● What the task requires
Repeat the data as given. Images do not go in the copy.

● Extracted material
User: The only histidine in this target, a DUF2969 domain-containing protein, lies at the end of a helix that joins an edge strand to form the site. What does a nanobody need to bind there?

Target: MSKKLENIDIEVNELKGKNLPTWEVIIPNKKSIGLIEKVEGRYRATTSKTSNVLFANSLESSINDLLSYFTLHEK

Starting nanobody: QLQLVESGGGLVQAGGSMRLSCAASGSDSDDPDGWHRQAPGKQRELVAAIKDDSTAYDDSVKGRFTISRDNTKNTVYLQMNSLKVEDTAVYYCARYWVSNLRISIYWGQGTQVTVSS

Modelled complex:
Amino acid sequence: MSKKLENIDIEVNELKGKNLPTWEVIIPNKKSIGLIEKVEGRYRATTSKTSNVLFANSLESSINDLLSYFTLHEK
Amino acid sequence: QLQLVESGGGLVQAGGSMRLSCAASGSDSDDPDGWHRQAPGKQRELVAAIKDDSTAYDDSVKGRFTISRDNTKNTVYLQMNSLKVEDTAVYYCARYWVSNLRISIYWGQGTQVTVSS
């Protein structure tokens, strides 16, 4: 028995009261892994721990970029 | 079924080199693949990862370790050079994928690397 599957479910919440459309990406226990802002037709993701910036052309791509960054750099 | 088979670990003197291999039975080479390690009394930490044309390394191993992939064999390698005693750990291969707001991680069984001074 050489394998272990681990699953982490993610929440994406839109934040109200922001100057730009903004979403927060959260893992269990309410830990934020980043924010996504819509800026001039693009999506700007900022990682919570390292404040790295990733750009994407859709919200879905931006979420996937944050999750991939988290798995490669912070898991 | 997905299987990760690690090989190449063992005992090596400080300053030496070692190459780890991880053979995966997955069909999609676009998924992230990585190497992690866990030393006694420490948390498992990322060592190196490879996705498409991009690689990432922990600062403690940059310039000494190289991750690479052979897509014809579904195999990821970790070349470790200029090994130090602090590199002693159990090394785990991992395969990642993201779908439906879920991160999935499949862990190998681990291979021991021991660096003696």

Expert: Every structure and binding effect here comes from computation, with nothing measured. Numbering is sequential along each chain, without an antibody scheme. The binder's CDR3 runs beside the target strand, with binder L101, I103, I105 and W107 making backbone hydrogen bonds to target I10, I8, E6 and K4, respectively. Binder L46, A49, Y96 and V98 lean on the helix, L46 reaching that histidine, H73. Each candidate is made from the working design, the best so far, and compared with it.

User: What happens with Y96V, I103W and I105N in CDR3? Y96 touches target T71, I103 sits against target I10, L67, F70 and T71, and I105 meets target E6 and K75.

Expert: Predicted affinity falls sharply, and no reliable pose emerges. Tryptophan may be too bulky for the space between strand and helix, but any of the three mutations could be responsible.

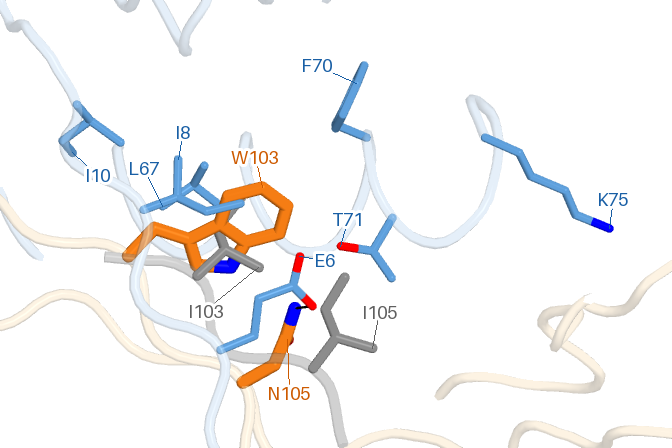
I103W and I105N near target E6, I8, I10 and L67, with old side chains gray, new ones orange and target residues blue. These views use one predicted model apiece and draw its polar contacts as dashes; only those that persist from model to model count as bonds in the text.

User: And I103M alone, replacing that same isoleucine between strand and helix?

● Answer for the task
User: The only histidine in this target, a DUF2969 domain-containing protein, lies at the end of a helix that joins an edge strand to form the site. What does a nanobody need to bind there?

Target: MSKKLENIDIEVNELKGKNLPTWEVIIPNKKSIGLIEKVEGRYRATTSKTSNVLFANSLESSINDLLSYFTLHEK

Starting nanobody: QLQLVESGGGLVQAGGSMRLSCAASGSDSDDPDGWHRQAPGKQRELVAAIKDDSTAYDDSVKGRFTISRDNTKNTVYLQMNSLKVEDTAVYYCARYWVSNLRISIYWGQGTQVTVSS

Modelled complex:
Amino acid sequence: MSKKLENIDIEVNELKGKNLPTWEVIIPNKKSIGLIEKVEGRYRATTSKTSNVLFANSLESSINDLLSYFTLHEK
Amino acid sequence: QLQLVESGGGLVQAGGSMRLSCAASGSDSDDPDGWHRQAPGKQRELVAAIKDDSTAYDDSVKGRFTISRDNTKNTVYLQMNSLKVEDTAVYYCARYWVSNLRISIYWGQGTQVTVSS
């Protein structure tokens, strides 16, 4: 028995009261892994721990970029 | 079924080199693949990862370790050079994928690397 599957479910919440459309990406226990802002037709993701910036052309791509960054750099 | 088979670990003197291999039975080479390690009394930490044309390394191993992939064999390698005693750990291969707001991680069984001074 050489394998272990681990699953982490993610929440994406839109934040109200922001100057730009903004979403927060959260893992269990309410830990934020980043924010996504819509800026001039693009999506700007900022990682919570390292404040790295990733750009994407859709919200879905931006979420996937944050999750991939988290798995490669912070898991 | 997905299987990760690690090989190449063992005992090596400080300053030496070692190459780890991880053979995966997955069909999609676009998924992230990585190497992690866990030393006694420490948390498992990322060592190196490879996705498409991009690689990432922990600062403690940059310039000494190289991750690479052979897509014809579904195999990821970790070349470790200029090994130090602090590199002693159990090394785990991992395969990642993201779908439906879920991160999935499949862990190998681990291979021991021991660096003696």

Expert: Every structure and binding effect here comes from computation, with nothing measured. Numbering is sequential along each chain, without an antibody scheme. The binder's CDR3 runs beside the target strand, with binder L101, I103, I105 and W107 making backbone hydrogen bonds to target I10, I8, E6 and K4, respectively. Binder L46, A49, Y96 and V98 lean on the helix, L46 reaching that histidine, H73. Each candidate is made from the working design, the best so far, and compared with it.

User: What happens with Y96V, I103W and I105N in CDR3? Y96 touches target T71, I103 sits against target I10, L67, F70 and T71, and I105 meets target E6 and K75.

Expert: Predicted affinity falls sharply, and no reliable pose emerges. Tryptophan may be too bulky for the space between strand and helix, but any of the three mutations could be responsible.

I103W and I105N near target E6, I8, I10 and L67, with old side chains gray, new ones orange and target residues blue. These views use one predicted model apiece and draw its polar contacts as dashes; only those that persist from model to model count as bonds in the text.

User: And I103M alone, replacing that same isoleucine between strand and helix?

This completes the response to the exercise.